#### Entries provided
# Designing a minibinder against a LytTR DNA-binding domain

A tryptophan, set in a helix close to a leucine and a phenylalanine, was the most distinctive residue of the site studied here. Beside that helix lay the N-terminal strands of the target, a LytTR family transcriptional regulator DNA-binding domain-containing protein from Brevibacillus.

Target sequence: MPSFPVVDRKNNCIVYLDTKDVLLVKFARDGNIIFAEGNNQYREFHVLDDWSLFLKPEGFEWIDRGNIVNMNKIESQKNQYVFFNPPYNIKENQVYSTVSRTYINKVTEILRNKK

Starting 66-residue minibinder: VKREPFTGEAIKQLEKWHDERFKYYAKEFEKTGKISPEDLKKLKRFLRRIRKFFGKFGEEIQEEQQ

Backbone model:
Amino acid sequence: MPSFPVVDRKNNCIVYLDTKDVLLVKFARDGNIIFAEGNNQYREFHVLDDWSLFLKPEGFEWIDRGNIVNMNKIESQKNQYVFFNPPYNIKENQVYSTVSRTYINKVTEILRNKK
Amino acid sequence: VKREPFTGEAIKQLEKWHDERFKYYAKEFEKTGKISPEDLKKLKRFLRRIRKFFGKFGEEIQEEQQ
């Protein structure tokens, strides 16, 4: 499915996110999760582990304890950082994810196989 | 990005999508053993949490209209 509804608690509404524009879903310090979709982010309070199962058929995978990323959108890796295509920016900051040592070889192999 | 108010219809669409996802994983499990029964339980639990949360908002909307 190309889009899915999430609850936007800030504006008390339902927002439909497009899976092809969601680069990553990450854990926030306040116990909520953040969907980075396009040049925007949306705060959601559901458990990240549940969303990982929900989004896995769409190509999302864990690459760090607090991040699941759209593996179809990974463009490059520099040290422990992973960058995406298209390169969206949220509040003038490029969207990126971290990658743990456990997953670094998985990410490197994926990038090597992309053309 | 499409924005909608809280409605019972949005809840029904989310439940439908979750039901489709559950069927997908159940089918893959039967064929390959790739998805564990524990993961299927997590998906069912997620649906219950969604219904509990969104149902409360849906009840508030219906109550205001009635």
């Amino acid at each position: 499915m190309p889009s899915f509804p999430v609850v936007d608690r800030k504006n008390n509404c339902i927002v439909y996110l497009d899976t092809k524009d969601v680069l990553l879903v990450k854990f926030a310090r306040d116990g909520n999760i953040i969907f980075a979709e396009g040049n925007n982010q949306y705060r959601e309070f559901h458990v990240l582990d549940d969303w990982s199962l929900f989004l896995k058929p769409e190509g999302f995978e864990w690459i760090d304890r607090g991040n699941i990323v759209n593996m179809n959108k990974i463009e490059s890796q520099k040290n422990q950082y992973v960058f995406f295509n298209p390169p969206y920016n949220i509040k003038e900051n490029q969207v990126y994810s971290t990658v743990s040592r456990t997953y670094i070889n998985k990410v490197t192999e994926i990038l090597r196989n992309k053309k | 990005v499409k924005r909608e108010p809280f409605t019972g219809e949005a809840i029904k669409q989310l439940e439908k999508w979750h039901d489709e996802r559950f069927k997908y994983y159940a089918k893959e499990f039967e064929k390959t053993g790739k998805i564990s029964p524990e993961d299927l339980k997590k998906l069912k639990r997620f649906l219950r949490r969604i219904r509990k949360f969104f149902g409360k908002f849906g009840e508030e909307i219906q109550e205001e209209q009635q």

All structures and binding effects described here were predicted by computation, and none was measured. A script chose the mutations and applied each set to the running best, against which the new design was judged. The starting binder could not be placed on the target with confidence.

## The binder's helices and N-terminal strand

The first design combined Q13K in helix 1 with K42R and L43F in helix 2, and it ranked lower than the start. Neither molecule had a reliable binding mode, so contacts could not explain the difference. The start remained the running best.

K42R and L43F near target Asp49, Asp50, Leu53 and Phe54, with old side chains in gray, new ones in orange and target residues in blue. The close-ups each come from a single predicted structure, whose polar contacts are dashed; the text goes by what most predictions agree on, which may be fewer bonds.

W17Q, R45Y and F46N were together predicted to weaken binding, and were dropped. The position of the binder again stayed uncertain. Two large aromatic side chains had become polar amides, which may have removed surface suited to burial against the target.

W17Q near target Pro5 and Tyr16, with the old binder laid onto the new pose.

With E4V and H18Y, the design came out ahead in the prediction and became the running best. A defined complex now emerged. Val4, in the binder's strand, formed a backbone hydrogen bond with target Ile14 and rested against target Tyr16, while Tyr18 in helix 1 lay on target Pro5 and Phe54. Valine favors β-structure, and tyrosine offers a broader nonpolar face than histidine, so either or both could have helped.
########
#### Entries provided
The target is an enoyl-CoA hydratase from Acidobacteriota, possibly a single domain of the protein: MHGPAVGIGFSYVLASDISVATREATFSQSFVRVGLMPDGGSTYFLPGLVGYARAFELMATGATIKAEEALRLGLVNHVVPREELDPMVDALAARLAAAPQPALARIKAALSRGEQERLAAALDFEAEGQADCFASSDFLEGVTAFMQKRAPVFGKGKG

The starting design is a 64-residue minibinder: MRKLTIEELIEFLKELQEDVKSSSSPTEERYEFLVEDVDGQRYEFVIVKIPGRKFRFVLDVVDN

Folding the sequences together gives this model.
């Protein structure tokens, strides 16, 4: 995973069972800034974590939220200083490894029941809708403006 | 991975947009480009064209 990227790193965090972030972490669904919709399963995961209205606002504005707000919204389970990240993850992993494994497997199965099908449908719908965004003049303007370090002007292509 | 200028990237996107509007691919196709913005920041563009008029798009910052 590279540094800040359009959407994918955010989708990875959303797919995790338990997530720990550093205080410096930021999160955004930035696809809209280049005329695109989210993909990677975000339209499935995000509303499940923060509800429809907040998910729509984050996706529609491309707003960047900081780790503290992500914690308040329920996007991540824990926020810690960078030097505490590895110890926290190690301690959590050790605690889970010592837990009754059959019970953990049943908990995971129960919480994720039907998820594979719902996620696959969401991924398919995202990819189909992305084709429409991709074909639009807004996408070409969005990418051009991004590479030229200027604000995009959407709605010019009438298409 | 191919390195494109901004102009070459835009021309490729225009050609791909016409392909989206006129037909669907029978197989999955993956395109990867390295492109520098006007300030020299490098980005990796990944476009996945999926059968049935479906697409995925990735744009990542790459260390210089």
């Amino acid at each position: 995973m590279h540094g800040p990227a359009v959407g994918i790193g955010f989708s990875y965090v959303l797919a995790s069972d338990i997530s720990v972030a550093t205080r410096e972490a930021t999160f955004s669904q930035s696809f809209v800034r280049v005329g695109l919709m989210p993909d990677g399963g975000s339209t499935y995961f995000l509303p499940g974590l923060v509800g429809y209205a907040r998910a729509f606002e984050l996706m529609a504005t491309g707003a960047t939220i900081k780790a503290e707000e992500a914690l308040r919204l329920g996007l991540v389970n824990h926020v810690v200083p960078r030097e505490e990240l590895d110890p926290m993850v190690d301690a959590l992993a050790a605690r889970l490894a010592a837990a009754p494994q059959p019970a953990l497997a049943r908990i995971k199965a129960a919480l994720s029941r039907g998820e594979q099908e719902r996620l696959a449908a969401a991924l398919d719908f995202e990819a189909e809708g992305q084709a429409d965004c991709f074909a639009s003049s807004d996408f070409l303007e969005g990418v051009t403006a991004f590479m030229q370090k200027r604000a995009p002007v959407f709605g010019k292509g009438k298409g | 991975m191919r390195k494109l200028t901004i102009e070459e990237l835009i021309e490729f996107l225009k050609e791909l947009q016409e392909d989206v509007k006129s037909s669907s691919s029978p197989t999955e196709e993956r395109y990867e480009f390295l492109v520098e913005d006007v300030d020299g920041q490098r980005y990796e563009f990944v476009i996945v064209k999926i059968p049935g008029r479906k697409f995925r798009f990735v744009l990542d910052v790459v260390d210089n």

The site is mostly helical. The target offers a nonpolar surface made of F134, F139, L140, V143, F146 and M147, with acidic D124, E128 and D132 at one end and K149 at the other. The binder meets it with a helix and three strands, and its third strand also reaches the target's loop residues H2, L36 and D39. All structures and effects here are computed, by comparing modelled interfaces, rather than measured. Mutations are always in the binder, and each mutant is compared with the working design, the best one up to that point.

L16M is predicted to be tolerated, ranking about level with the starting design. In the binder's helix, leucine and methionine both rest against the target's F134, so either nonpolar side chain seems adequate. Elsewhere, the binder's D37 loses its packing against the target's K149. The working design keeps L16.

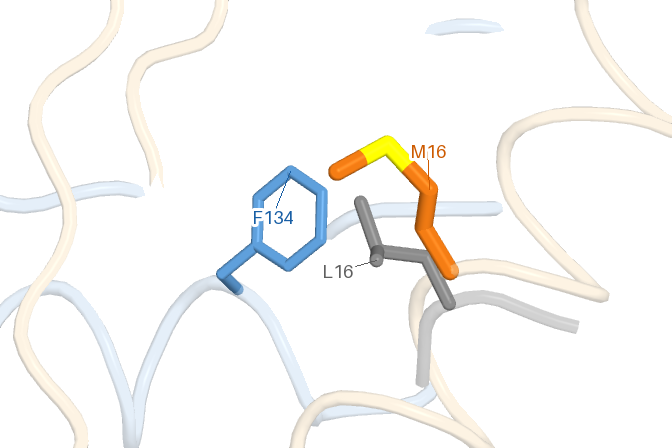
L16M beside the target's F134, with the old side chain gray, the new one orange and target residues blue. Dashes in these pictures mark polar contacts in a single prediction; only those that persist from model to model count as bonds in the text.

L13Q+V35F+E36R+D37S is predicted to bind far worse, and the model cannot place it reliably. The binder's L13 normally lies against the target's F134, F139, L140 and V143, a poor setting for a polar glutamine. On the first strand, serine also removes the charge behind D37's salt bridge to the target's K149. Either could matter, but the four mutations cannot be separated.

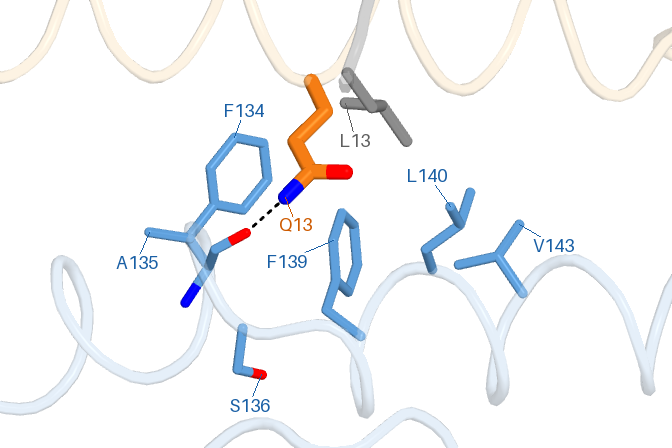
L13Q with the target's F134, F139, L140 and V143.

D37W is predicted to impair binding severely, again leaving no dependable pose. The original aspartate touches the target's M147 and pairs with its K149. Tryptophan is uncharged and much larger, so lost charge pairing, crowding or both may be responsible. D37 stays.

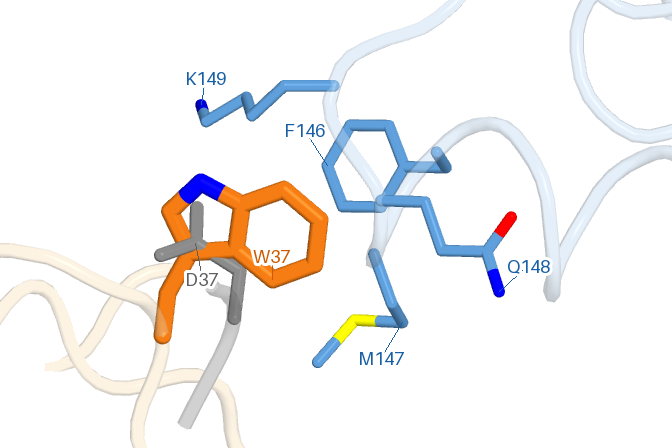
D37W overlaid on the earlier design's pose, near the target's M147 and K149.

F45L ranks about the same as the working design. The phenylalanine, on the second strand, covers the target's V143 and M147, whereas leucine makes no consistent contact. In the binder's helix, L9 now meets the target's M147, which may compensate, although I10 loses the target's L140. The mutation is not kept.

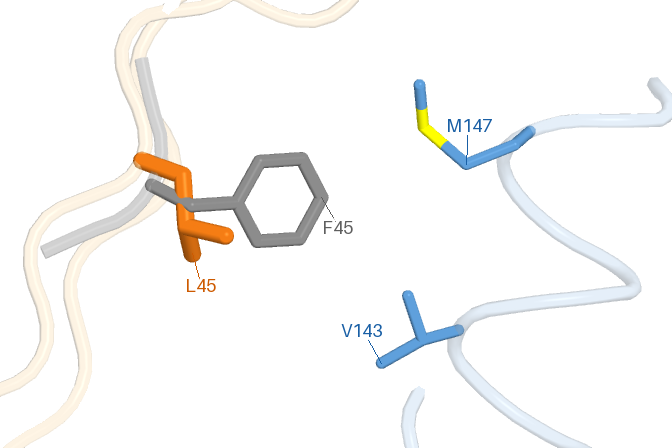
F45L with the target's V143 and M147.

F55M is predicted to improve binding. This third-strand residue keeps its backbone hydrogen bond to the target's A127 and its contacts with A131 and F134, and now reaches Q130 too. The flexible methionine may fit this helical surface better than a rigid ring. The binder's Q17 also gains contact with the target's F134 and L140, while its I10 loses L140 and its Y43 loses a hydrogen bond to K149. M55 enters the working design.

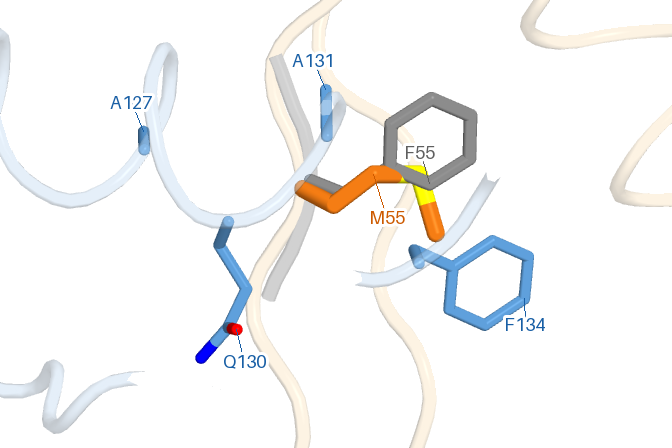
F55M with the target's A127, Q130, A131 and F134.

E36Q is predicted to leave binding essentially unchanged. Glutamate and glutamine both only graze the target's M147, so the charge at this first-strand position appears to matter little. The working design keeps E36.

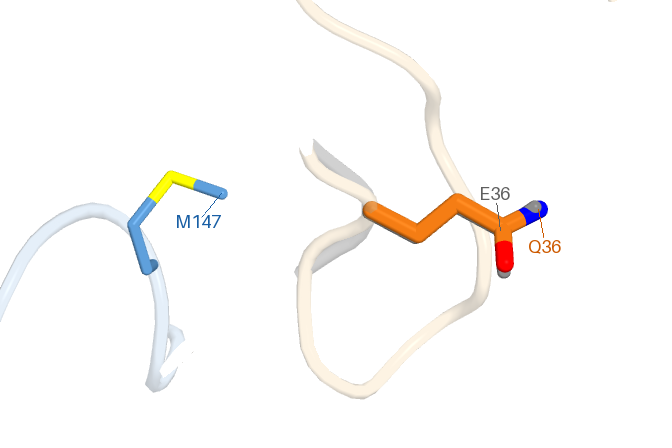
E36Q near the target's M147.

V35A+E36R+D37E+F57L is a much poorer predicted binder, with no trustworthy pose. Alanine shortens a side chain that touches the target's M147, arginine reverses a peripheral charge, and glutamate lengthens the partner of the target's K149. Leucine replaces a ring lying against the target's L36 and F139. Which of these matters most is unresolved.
########
▶ Work task
Whenever the word "MPSFPVVDRKNNCIVYLDTKDVLLVKFARDGNIIFAEGNNQYREFHVLDDWSLFLKPEGFEWIDRGNIVNMNKIESQKNQYVFFNPPYNIKENQVYSTVSRTYINKVTEILRNKK" shows up in a line of the entries, copy that line.

▶ Task result
Target sequence: MPSFPVVDRKNNCIVYLDTKDVLLVKFARDGNIIFAEGNNQYREFHVLDDWSLFLKPEGFEWIDRGNIVNMNKIESQKNQYVFFNPPYNIKENQVYSTVSRTYINKVTEILRNKK
Amino acid sequence: MPSFPVVDRKNNCIVYLDTKDVLLVKFARDGNIIFAEGNNQYREFHVLDDWSLFLKPEGFEWIDRGNIVNMNKIESQKNQYVFFNPPYNIKENQVYSTVSRTYINKVTEILRNKK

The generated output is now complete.